Lake-facing bedroom with twin beds under Siwan medallions A bedroom, woken by the slow blue light that comes up off the lake.

Inside

Rooms shaped by light, not lamps.

Bedrooms face north, opening to the salt lake, so the first thing you see each morning is water, the white salt cliffs, and the flat brow of the Mountain of the Dead lying across the far shore. The dining room turns west, catching the last amber off the lake at sunset. From the southern terraces, the Great Sand Sea begins, its dunes turning gold, then bronze, then deep cobalt as the day ends. Corridors are deliberately dim, the house teaches you to slow down on your way through it.

Textiles are hand-loomed in the oasis: flat-weave kilims, unbleached linen, woven palm-leaf ceilings that breathe with the day.

Bedroom with stone walls and window seat
Lake bedroom
Dining room open to the lake
The long table
Stone bath with lake view
The bathhouse

Inside / outside

The lake is always
the fifth wall of the room.

The rooms

A handful of rooms, each doing a single thing well.

Pool aligned with the mountain

The Pool

A long line of still water, cut along the axis of the Mountain of Adrère Amellal and stepped down toward the lake until water meets water. Lined in salt-grey mosaic. Warm at noon, mirror-flat at dusk — by the gold hour the mountain folds neatly into both pool and lake in a single image.

Dining room

The Long Table

A single slab of stone under a wide olive-wood ceiling. Eight seats, lantern-lit after sundown, open on three sides to the garden — dinner here tends to run longer than it should.

Stone bath

The Bathhouse

A bath room cut from the same stone as the walls, smooth plaster, a stone basin, brass taps, a quiet door open to the courtyard. A long soak with the lake just there.

Rooftop terrace

The Rooftop

An open-sky floor with lattice screens, a linen daybed the length of a room, and a bar cut from palm log.
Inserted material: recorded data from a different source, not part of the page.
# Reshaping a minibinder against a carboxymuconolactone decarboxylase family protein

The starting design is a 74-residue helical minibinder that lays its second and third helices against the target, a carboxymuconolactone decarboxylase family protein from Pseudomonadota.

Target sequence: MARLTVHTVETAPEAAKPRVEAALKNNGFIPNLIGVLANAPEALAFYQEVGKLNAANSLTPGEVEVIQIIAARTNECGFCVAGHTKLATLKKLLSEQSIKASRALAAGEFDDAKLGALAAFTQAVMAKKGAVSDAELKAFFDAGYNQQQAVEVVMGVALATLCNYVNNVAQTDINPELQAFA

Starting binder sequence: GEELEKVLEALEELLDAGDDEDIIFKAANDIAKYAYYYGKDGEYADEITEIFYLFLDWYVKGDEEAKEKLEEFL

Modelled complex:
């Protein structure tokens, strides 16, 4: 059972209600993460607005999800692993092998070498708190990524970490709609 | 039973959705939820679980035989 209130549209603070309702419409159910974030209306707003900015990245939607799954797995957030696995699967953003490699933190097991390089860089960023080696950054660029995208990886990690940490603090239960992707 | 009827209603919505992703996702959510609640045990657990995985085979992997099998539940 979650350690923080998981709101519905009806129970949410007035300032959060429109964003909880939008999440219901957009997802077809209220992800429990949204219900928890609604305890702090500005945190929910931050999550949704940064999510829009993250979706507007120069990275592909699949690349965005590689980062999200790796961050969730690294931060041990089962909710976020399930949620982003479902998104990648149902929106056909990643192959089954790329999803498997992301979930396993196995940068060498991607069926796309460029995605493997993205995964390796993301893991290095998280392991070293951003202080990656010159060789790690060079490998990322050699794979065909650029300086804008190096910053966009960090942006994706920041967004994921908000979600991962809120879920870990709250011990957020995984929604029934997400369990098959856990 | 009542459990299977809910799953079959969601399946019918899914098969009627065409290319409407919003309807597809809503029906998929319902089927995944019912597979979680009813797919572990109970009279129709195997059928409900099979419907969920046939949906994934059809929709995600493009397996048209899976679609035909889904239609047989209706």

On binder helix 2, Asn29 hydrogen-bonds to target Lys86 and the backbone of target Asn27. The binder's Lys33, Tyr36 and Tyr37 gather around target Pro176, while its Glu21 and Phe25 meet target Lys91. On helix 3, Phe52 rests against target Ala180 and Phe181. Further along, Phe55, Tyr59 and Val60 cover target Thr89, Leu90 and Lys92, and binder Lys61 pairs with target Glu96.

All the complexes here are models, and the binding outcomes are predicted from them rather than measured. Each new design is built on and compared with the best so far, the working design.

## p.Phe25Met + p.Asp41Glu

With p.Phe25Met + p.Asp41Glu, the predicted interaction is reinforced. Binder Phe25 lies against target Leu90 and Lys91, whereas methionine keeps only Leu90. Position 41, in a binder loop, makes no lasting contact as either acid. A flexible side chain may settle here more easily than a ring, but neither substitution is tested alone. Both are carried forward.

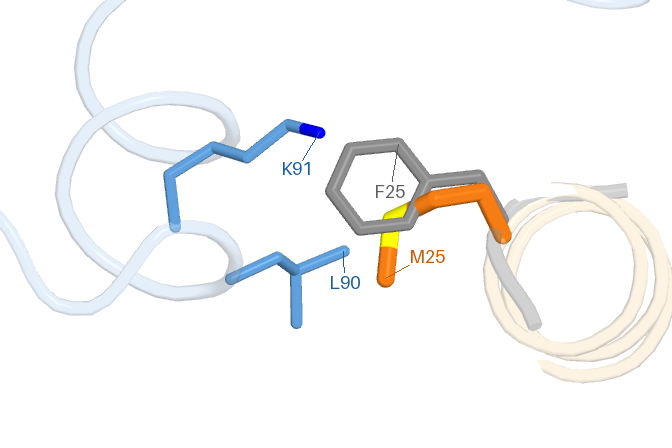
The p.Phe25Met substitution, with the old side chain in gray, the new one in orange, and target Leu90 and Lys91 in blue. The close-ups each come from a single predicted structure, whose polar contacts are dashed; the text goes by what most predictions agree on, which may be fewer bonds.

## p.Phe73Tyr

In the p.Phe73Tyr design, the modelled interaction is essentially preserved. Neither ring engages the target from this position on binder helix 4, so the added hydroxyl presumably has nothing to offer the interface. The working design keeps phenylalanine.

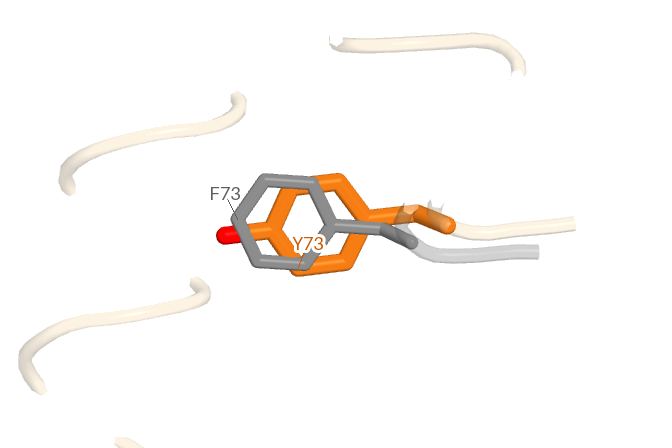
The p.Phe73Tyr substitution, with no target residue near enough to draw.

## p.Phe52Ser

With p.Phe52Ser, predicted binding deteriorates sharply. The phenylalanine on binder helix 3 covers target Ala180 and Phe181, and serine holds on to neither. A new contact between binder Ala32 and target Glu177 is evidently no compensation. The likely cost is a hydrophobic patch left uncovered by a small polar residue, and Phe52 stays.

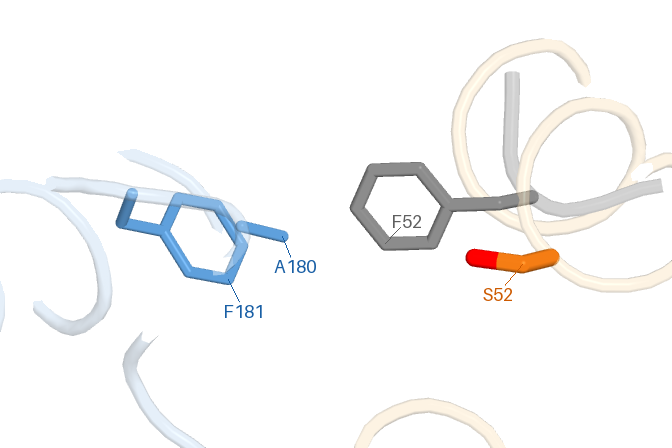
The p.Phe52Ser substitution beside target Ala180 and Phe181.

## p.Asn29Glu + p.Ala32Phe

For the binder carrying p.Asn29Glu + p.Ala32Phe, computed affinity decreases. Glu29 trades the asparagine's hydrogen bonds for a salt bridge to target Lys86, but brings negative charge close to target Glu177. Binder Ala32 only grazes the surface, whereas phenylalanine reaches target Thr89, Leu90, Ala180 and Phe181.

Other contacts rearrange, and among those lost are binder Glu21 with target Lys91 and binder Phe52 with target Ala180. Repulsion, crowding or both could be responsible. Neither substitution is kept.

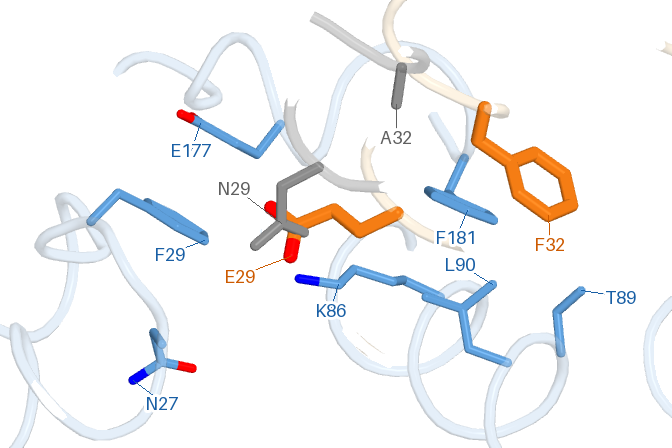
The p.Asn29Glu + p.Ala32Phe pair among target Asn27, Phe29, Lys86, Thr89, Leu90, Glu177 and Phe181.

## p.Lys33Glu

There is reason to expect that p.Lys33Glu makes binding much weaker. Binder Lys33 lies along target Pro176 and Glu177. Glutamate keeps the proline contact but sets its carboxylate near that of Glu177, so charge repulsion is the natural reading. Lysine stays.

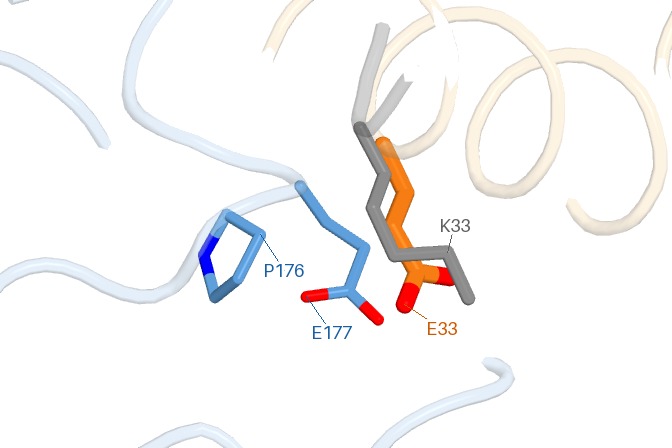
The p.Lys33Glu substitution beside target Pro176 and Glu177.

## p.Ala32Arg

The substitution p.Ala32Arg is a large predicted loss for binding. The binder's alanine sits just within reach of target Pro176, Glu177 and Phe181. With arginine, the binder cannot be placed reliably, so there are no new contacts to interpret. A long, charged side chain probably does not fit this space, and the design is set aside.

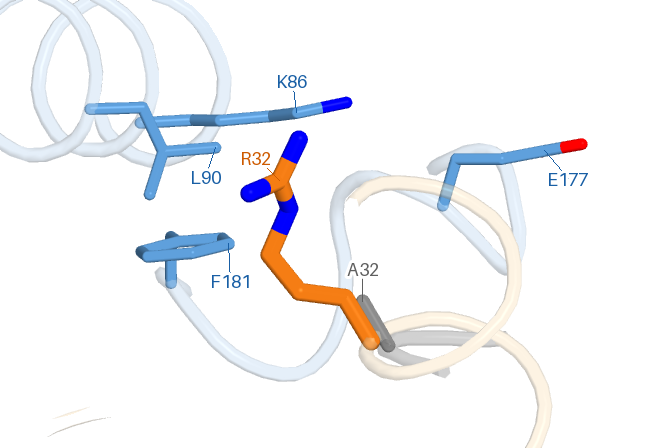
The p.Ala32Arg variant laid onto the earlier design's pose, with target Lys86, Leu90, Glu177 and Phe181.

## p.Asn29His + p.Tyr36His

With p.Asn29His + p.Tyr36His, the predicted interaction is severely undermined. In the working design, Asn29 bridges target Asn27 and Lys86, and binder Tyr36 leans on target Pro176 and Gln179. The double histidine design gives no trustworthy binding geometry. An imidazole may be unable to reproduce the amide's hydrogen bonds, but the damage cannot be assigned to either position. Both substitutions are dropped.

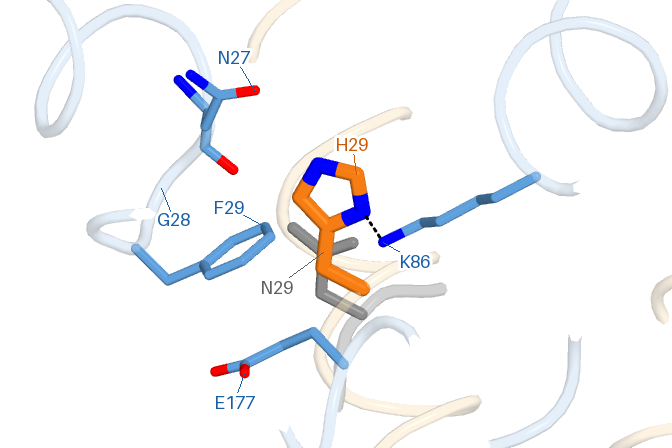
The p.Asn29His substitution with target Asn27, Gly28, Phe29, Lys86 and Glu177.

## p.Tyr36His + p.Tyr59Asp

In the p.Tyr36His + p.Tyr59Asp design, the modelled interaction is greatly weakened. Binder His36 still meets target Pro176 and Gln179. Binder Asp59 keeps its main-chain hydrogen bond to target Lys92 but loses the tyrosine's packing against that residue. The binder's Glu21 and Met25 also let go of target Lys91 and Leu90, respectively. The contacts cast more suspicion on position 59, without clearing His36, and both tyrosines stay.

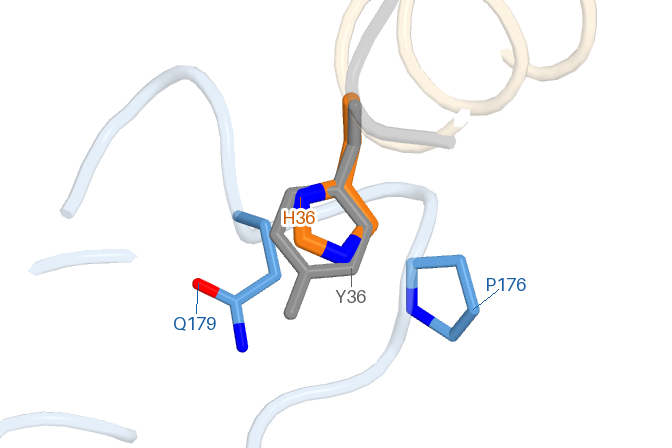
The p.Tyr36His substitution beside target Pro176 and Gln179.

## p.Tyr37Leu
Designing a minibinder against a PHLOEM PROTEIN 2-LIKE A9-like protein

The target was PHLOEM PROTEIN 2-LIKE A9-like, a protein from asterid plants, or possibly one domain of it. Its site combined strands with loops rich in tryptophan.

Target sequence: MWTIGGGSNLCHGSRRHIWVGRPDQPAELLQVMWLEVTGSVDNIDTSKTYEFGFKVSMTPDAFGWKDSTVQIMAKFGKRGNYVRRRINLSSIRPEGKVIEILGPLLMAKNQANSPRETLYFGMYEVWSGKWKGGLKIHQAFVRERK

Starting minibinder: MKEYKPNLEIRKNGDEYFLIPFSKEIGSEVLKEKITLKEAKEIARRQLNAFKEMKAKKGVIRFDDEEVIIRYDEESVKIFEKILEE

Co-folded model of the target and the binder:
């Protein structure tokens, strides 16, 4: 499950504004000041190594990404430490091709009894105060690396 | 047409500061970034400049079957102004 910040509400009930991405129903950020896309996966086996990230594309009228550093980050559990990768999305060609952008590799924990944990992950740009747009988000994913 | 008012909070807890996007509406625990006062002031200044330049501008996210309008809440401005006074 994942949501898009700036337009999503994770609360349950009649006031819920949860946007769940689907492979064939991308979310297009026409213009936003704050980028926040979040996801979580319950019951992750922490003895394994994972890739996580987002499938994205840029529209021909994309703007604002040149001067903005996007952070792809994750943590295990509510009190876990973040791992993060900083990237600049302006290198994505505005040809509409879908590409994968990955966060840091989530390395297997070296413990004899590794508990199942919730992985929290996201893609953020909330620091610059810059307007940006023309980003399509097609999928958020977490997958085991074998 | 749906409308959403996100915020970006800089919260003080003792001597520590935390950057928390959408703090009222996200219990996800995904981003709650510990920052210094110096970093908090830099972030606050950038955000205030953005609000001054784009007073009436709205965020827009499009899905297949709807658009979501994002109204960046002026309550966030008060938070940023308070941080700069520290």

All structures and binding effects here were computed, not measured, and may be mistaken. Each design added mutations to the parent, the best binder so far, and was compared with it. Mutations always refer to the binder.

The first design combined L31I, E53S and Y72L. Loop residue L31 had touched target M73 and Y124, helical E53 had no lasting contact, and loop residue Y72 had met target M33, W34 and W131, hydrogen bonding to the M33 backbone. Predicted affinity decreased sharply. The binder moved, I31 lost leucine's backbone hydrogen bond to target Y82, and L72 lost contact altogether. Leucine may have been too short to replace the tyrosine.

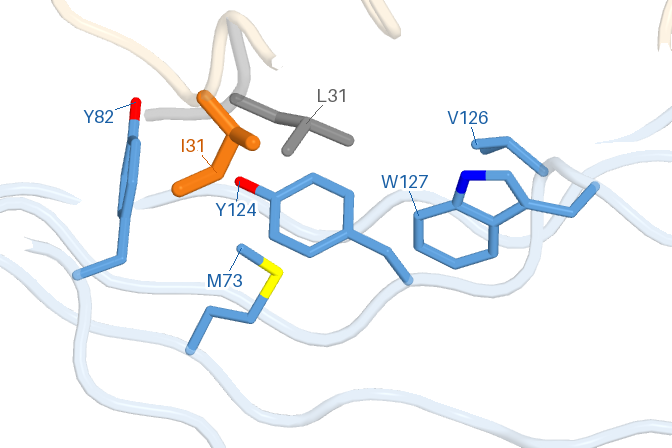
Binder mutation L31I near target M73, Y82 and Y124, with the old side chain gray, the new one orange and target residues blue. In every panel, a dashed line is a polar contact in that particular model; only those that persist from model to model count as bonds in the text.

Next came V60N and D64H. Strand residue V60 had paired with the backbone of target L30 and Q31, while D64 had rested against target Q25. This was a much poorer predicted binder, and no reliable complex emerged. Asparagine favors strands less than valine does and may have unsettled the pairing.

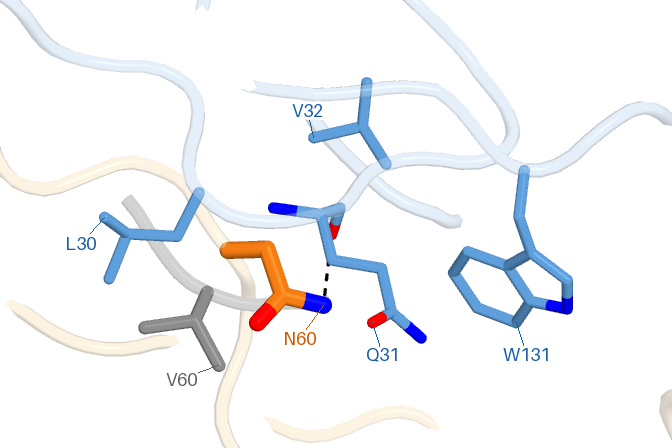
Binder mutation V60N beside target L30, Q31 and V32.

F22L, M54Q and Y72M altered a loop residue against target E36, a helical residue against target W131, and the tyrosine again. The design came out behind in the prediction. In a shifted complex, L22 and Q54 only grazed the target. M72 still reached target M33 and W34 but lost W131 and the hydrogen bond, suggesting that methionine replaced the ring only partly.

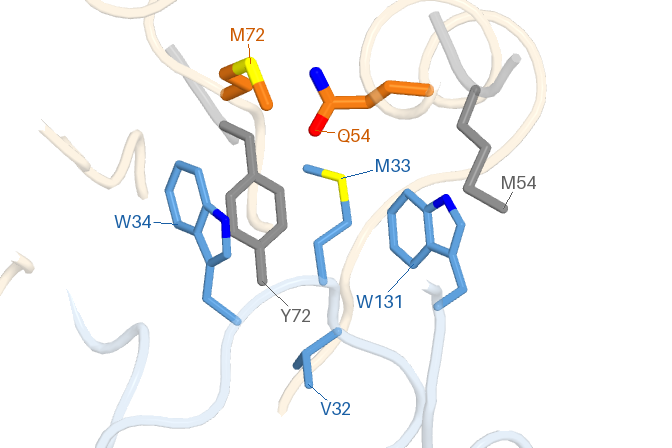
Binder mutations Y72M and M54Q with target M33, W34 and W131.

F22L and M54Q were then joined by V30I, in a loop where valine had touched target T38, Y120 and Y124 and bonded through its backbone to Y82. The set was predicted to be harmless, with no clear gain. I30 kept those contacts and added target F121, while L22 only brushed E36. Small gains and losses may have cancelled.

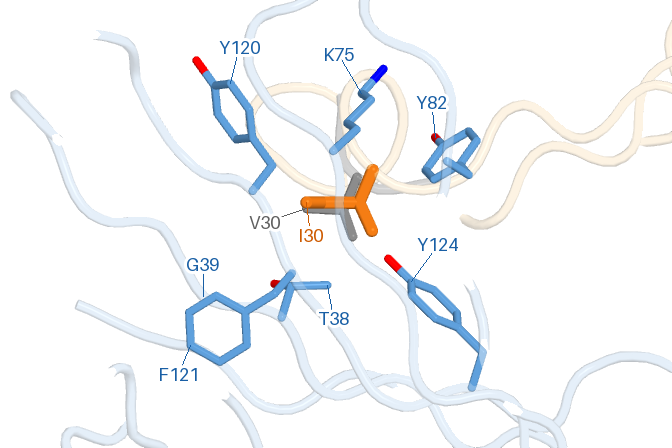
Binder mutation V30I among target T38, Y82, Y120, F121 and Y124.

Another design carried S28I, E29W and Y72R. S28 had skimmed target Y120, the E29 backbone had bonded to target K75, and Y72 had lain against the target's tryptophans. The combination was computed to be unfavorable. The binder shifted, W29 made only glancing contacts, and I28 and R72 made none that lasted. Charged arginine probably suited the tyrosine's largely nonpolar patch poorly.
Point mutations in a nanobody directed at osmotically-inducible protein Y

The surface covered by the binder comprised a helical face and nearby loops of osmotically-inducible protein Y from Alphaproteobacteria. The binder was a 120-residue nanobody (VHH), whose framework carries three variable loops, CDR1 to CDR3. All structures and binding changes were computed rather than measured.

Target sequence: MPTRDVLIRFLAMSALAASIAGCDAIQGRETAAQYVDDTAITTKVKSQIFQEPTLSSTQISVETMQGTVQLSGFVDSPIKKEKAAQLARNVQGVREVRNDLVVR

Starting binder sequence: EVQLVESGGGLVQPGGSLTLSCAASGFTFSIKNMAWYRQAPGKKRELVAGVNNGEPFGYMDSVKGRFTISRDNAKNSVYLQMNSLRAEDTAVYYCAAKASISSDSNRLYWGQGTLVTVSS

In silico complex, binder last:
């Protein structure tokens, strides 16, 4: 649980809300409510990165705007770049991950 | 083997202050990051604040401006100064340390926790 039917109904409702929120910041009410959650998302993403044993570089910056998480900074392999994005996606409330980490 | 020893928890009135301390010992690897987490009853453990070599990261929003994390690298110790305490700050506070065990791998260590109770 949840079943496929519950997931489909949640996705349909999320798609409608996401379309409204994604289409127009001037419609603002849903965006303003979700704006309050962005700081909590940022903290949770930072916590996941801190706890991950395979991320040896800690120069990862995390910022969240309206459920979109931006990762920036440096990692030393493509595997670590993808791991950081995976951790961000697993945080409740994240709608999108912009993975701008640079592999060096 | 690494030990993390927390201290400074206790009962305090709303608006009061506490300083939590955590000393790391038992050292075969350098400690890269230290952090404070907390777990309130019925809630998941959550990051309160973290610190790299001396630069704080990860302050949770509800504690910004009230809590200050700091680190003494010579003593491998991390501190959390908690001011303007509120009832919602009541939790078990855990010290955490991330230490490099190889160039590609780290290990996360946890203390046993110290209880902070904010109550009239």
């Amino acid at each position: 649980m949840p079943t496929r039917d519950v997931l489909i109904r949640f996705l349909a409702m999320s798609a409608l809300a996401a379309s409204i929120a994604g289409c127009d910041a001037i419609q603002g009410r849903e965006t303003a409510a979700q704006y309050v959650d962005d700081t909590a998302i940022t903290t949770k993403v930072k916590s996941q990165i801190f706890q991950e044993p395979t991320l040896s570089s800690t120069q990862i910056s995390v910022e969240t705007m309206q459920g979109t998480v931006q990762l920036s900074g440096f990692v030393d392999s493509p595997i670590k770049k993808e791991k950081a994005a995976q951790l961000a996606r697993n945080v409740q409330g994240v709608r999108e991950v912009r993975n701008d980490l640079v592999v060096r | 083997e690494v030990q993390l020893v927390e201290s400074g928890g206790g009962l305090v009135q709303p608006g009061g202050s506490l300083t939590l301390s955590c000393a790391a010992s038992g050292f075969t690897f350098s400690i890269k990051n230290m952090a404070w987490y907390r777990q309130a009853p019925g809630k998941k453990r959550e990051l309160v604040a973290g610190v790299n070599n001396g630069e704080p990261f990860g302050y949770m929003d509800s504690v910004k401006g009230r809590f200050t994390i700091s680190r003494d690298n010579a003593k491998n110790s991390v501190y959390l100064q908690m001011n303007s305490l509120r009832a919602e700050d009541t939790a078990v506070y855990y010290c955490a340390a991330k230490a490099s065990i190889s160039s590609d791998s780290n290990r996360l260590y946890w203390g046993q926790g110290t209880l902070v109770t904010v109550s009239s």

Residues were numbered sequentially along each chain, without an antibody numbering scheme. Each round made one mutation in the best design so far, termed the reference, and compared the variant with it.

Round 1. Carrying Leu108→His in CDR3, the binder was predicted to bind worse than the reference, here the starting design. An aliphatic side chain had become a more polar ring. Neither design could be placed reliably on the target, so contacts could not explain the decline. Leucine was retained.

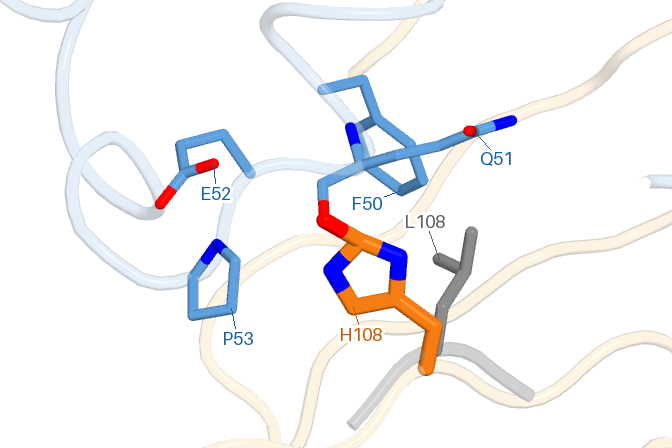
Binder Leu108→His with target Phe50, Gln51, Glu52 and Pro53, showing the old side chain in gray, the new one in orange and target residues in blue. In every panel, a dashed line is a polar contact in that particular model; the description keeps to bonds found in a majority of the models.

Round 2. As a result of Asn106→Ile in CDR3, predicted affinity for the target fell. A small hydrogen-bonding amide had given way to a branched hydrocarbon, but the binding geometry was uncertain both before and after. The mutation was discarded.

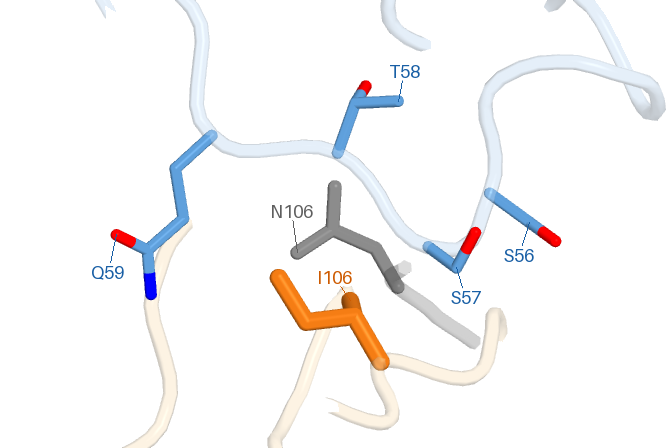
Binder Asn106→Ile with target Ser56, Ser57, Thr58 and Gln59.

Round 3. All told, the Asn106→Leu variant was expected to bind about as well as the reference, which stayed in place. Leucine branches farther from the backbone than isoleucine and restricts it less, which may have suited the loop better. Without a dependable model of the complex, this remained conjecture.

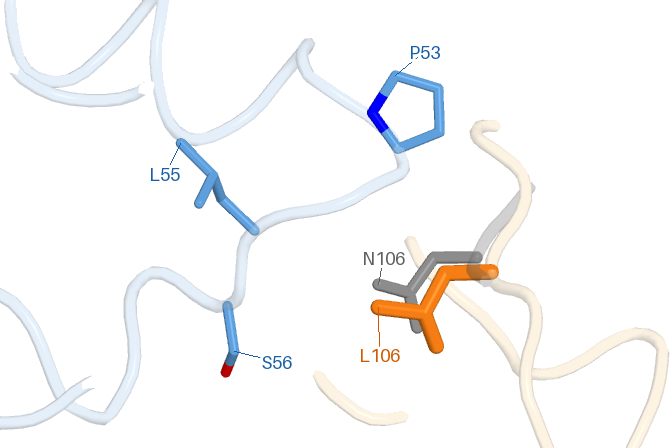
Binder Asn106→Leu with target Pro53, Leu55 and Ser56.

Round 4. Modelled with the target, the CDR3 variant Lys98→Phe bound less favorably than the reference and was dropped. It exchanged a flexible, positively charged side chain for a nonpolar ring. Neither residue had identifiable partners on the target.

The stars arrive loudly here.

Courtyard corridor

The Courtyard

A green room at the heart of the plan — lemon tree and palm — that cools the house by three degrees without moving a fan.

Kitchen

The Kitchen

A working kitchen at the heart of the house. Earth-plastered walls under a vault of woven palm pendants, a clay oven, a wood fire, and a south wall of acacia blocks that filters the desert sun into small coins of light on the floor.

Sunken sitting room with fireplace and library shelves

The Sunken Room

A few steps down into the heart of the house. Two long linen sofas face each other across a brick fireplace, flanked by built-in shelves of books and lit by a wall of windows. Salt-rock walls and a ceiling of palm beams hold the warmth of the day long after the desert has cooled. One window opens onto the date palms of the farm; the other, onto the lake. This is the room the rest of the house quietly turns around.